Mi resi conto, a poco a poco, ma con chiarezza sempre crescente, che questo e non altro era il problema con cui dovevo misurarmi, con cui, «sul pavimento di pietra detto in ebraico Gabbanà», si erano in ultimo dovuti misurare, ciascuno a suo modo, tanto Pilato, il giudice, quanto Gesù, l’accusato. L’incontro fra il divino e l’umano ha la forma di un processo, di una krisis (krisis significa in greco il giudizio in un processo). Ma proprio qui le cose si complicavano in modo inestricabile. Perché, man mano che analizzavo il testo del Vangelo di Giovanni, diventava per me sempre più evidente che, al termine della sesta ora, il giudice non aveva pronunciato un giudizio, aveva semplicemente «consegnato» – così dicono concordemente gli evangelisti – Gesù ai sinedriti e ai carnefici. Per tutta la durata del processo Pilato non aveva fatto, del resto, che tergiversare, provando dapprima a dichiararsi incompetente e a rimandare il giudizio a Erode, proponendo poi una amnistia per la Pasqua, infine facendo flagellare l’accusato per sottrarlo all’accusa maggiore. Ma quando ogni espediente, ogni tergiversazione risultano vani, egli non pronuncia il giudizio, sì limita a «consegnare» Gesù.

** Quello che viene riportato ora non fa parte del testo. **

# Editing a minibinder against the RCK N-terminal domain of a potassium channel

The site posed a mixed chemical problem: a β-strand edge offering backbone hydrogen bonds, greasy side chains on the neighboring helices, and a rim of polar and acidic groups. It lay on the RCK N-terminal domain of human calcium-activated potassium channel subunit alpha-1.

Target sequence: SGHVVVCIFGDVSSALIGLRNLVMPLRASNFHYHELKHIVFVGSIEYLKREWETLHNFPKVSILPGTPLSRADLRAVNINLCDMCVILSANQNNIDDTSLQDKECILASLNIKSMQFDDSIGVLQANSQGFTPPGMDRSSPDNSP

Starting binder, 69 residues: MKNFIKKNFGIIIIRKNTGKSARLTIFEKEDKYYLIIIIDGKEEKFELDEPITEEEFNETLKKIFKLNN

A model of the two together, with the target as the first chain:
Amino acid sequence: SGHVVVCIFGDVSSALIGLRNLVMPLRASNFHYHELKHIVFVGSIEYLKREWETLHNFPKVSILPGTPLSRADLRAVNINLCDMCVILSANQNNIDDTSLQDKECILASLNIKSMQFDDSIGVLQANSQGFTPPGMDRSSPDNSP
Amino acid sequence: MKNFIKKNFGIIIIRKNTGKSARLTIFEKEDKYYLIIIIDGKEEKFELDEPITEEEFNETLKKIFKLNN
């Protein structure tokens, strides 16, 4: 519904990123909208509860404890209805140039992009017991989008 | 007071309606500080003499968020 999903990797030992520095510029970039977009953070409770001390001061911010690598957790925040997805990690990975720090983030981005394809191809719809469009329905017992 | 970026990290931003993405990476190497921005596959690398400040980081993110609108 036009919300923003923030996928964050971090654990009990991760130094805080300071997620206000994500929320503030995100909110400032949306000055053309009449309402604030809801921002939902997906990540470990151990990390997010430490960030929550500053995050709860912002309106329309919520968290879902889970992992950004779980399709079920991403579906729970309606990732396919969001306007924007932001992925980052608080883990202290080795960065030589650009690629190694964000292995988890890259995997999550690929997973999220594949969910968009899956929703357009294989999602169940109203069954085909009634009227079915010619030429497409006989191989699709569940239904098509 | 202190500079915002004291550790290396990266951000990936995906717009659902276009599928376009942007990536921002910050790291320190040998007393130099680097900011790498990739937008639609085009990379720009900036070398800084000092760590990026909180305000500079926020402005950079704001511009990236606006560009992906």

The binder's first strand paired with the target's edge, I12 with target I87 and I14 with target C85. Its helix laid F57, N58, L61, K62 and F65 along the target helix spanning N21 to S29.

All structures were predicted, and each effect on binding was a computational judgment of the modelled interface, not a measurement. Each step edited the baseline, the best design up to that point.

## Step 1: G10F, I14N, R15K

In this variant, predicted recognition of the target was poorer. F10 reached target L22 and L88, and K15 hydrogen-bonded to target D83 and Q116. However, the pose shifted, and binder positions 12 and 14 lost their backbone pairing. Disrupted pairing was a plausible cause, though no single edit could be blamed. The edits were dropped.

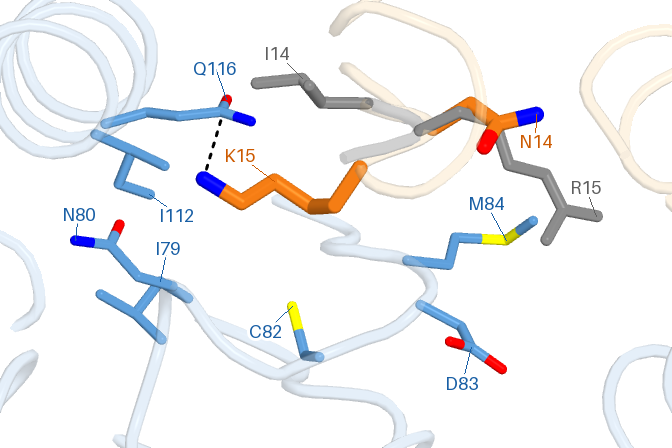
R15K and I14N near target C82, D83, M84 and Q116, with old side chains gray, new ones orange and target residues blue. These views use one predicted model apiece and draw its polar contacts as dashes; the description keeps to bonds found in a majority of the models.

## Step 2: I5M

Vi è stato un processo – o, almeno, un simulacro di processo: ma questo non si è concluso con un giudizio. Tanto più enigmatico si faceva il mio problema. Che cos’è, infatti, un processo senza giudizio? E che cos’è una pena – in questo caso, la crocifissione – che non consegue a un giudizio? Pilato, l’oscuro procuratore della Giudea, che doveva agire come giudice in un processo, si rifiuta di giudicare l’accusato; Gesù, il cui regno non è di questo mondo, accetta di sottoporsi al giudizio di un giudice, Pilato, che si rifiuta di giudicarlo.